Earning Puppy Love
Oct. 13, 1997-July 2, 2015
Our dog, Bogart died earlier this month. Rosalie found him tucked in his bed and when he didn’t get up for his morning walk, she ran to wake me. He looked very peaceful. Still, we cried, but were thankful he died in his sleep in his little bed.
We called Bogart “puppy” throughout his life, even though he lived almost 18 years and was one of the oldest dogs in Laguna. Bogart was no ordinary dog. People would ask how he lived so long. Knowing our little rascal, we would kid that he was too stubborn to die, but it was his love, companionship and tremendous loyalty that kept him (and us) going.

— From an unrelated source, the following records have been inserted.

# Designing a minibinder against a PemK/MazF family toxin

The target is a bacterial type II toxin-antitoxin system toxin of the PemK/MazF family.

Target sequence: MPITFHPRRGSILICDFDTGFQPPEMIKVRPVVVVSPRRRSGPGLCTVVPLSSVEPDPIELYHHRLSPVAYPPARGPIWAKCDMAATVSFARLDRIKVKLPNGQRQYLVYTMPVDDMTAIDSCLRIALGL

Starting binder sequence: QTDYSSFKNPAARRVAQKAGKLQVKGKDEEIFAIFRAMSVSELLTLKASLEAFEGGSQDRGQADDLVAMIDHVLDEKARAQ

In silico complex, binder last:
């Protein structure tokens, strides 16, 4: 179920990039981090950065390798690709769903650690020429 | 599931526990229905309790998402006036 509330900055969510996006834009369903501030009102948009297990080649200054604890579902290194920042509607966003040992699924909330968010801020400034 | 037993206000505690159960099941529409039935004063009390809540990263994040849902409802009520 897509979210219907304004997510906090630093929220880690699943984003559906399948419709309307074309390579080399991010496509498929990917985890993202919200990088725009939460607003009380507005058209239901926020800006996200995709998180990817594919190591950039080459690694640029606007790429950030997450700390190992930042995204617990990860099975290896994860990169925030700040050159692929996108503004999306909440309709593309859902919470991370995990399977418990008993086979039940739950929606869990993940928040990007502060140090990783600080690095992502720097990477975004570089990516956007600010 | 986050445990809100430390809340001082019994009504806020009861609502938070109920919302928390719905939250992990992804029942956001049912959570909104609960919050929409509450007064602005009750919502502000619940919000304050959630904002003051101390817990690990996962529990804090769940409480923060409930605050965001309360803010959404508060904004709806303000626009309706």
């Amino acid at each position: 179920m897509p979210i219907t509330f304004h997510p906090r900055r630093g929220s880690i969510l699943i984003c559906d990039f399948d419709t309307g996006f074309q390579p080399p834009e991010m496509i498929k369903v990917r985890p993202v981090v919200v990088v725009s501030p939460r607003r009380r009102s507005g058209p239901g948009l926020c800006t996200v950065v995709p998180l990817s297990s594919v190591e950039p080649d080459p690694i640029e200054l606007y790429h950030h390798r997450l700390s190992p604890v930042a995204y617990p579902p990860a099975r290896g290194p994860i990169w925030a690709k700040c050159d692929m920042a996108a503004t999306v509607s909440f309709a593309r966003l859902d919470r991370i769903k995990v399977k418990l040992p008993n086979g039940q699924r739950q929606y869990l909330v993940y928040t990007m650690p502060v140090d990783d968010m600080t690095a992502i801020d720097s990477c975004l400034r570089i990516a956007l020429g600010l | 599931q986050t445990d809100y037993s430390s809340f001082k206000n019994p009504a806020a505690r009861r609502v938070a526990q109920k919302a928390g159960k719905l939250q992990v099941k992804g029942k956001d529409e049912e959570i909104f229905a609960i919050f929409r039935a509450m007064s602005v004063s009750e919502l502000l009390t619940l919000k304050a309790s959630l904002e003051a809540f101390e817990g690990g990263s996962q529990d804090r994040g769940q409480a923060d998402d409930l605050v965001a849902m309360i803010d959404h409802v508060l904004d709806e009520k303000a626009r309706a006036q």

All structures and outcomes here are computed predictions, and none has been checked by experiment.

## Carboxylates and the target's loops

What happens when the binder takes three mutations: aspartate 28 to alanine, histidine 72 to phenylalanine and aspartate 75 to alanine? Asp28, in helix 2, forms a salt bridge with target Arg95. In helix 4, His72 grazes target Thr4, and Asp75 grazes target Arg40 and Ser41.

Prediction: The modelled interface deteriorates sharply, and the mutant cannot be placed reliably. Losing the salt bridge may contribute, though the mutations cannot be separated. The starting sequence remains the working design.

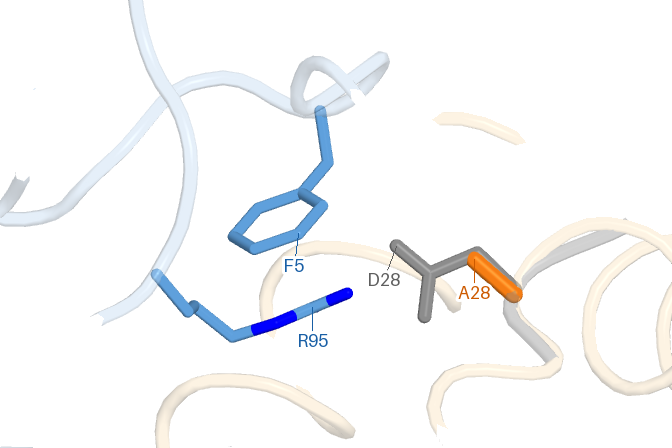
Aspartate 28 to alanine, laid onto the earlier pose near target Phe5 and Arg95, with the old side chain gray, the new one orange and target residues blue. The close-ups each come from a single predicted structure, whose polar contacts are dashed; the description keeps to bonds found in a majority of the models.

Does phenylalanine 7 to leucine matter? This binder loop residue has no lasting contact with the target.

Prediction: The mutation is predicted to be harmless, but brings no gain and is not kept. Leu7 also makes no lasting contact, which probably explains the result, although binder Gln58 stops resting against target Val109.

Way back in 1997, Rosalie asked for a cocker spaniel for her birthday. We got Bogart when he was only a few weeks old from a breeder in Corona. He was really cute, and as it turned out, was from some impressive line. His grandfather was the Marquis of Chocolate! But he was the last of the litter and I figured nobody wanted him because he wouldn’t kiss. I predicted he would never kiss, and I didn’t want a dog that didn’t kiss. But Rosalie insisted and would become his Alpha. And I was relegated to Beta. Our royal pup was to be king of our household.
“What do we name him?” Rosalie asked. “Well, since we’re Jewish,” I said, “we should name him after the dead.” So we named him Bogart, after the neighbor’s cat that had recently died.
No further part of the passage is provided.